-- Prompt --
Copy out the data below from the line containing "6. Per the model, Y" to the line containing "D to T at position 105, with", both lines included, with all images left out.

# # # # #

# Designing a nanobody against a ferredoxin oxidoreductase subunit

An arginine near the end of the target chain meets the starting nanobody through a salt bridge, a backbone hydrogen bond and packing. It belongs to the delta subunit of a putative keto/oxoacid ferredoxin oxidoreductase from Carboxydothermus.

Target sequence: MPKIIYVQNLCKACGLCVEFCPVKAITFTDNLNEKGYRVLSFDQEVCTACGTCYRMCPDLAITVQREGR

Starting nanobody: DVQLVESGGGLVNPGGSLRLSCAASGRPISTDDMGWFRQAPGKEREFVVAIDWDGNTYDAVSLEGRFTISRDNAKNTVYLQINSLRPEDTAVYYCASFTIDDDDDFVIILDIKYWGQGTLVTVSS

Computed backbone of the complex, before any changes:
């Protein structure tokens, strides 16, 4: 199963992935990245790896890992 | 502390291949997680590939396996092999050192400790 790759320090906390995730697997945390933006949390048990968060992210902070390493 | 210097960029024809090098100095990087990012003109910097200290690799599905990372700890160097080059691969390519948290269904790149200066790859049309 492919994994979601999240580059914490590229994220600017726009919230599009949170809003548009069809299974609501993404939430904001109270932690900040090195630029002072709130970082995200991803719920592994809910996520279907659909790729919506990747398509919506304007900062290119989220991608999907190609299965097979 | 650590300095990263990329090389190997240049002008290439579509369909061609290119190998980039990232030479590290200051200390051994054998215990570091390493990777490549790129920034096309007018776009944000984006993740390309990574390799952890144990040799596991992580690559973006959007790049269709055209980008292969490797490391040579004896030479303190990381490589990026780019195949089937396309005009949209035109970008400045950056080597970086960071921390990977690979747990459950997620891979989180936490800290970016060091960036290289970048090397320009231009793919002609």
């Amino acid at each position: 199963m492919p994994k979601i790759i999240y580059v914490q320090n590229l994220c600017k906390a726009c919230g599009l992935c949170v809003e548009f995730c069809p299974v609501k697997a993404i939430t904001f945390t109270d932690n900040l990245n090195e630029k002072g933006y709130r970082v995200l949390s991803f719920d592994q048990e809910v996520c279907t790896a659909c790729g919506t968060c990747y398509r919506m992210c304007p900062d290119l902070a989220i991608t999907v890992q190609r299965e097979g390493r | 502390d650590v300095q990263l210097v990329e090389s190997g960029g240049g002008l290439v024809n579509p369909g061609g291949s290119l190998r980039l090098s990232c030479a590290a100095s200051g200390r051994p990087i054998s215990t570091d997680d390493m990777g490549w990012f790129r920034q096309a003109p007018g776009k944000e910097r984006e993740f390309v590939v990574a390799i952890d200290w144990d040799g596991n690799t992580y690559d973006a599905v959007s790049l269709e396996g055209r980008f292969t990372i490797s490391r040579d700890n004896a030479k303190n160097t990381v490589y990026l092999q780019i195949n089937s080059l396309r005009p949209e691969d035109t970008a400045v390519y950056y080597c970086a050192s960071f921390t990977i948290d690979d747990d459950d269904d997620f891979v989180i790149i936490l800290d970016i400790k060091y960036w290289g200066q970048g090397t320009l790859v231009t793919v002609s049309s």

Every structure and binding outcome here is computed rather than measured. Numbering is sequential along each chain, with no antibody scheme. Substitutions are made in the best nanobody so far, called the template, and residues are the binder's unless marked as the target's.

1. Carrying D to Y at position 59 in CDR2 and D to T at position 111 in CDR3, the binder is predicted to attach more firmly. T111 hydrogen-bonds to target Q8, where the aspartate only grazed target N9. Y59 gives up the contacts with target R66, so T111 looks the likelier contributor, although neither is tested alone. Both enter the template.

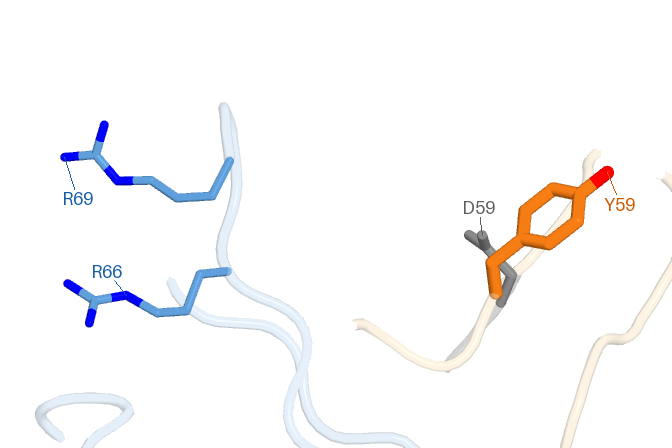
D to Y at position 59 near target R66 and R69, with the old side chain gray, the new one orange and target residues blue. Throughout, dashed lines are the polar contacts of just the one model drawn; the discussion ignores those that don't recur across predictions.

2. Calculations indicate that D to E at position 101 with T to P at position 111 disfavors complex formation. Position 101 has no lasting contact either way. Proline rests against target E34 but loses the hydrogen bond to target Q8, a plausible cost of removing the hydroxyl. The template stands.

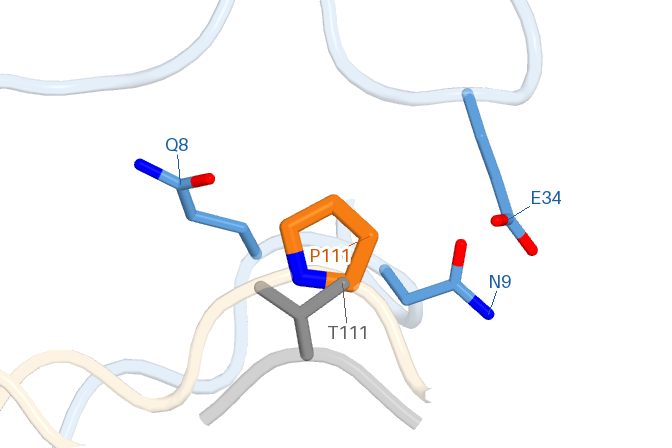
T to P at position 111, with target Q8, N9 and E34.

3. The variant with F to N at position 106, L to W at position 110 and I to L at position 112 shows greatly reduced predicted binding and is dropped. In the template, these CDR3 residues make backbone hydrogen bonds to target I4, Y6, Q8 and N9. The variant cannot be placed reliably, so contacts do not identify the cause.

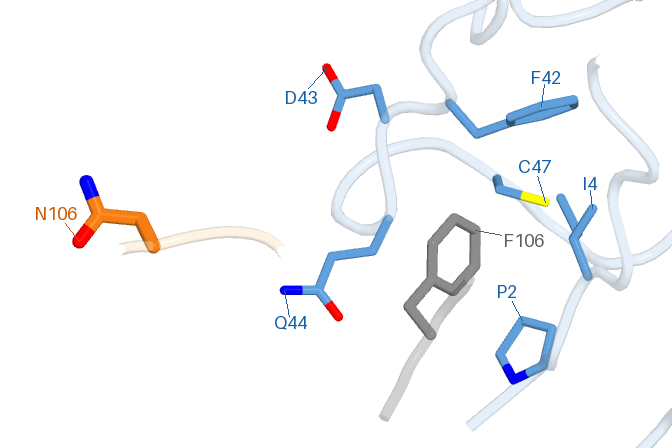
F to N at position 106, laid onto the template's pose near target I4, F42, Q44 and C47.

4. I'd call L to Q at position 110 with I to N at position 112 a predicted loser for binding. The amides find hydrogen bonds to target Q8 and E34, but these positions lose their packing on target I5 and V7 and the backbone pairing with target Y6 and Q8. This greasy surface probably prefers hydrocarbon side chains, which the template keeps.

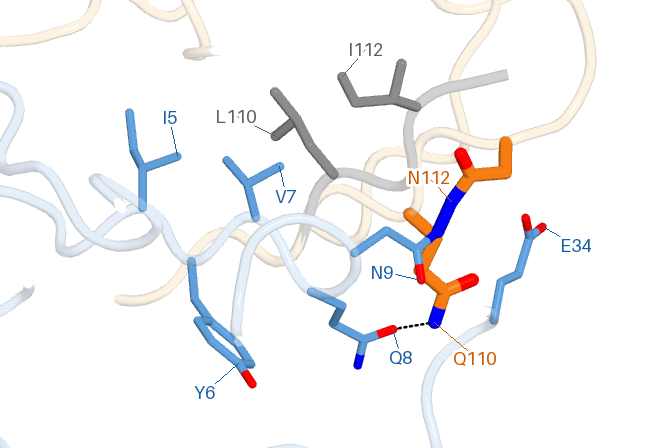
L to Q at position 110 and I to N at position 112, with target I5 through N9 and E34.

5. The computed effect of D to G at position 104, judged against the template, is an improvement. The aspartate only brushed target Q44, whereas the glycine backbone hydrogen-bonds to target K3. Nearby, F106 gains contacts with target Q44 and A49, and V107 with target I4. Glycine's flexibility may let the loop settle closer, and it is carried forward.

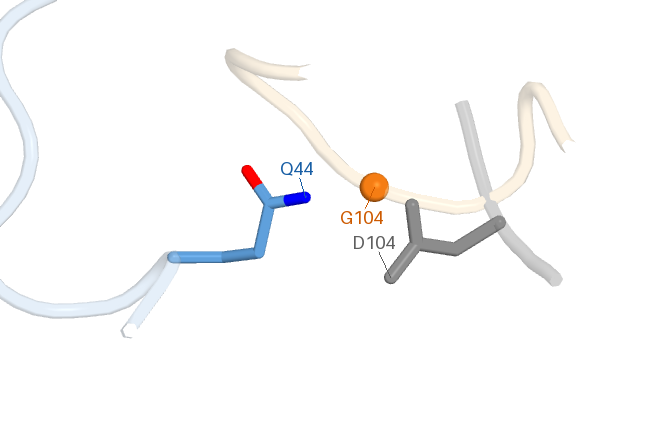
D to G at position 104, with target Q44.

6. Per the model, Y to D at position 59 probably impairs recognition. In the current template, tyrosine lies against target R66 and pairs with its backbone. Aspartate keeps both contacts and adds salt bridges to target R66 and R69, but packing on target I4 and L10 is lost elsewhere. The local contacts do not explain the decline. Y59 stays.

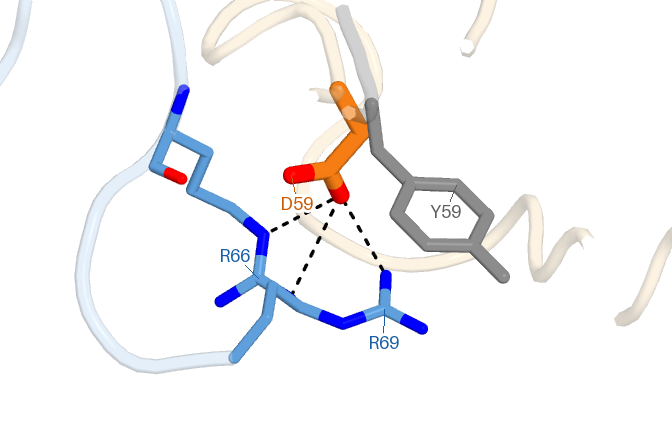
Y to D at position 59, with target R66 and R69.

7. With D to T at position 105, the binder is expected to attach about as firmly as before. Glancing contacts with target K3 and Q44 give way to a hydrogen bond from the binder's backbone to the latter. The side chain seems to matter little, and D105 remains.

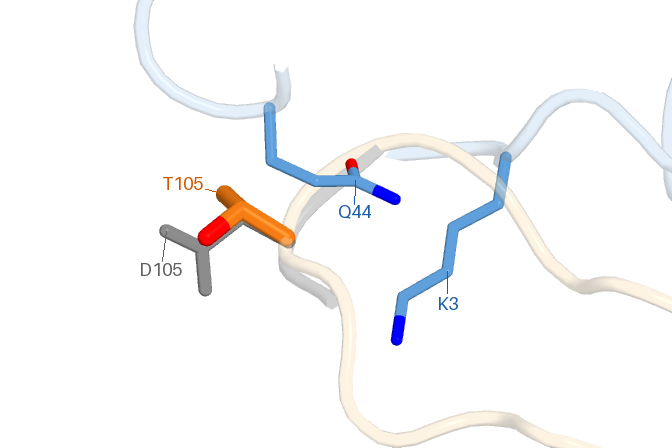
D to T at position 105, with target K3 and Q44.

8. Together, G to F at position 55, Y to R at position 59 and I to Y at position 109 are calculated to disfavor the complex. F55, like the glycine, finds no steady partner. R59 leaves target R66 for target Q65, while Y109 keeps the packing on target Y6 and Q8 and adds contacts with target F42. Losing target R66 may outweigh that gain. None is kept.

# # # # #

-- Response to this task --
6. Per the model, Y to D at position 59 probably impairs recognition. In the current template, tyrosine lies against target R66 and pairs with its backbone. Aspartate keeps both contacts and adds salt bridges to target R66 and R69, but packing on target I4 and L10 is lost elsewhere. The local contacts do not explain the decline. Y59 stays.

Y to D at position 59, with target R66 and R69.

7. With D to T at position 105, the binder is expected to attach about as firmly as before. Glancing contacts with target K3 and Q44 give way to a hydrogen bond from the binder's backbone to the latter. The side chain seems to matter little, and D105 remains.

D to T at position 105, with target K3 and Q44.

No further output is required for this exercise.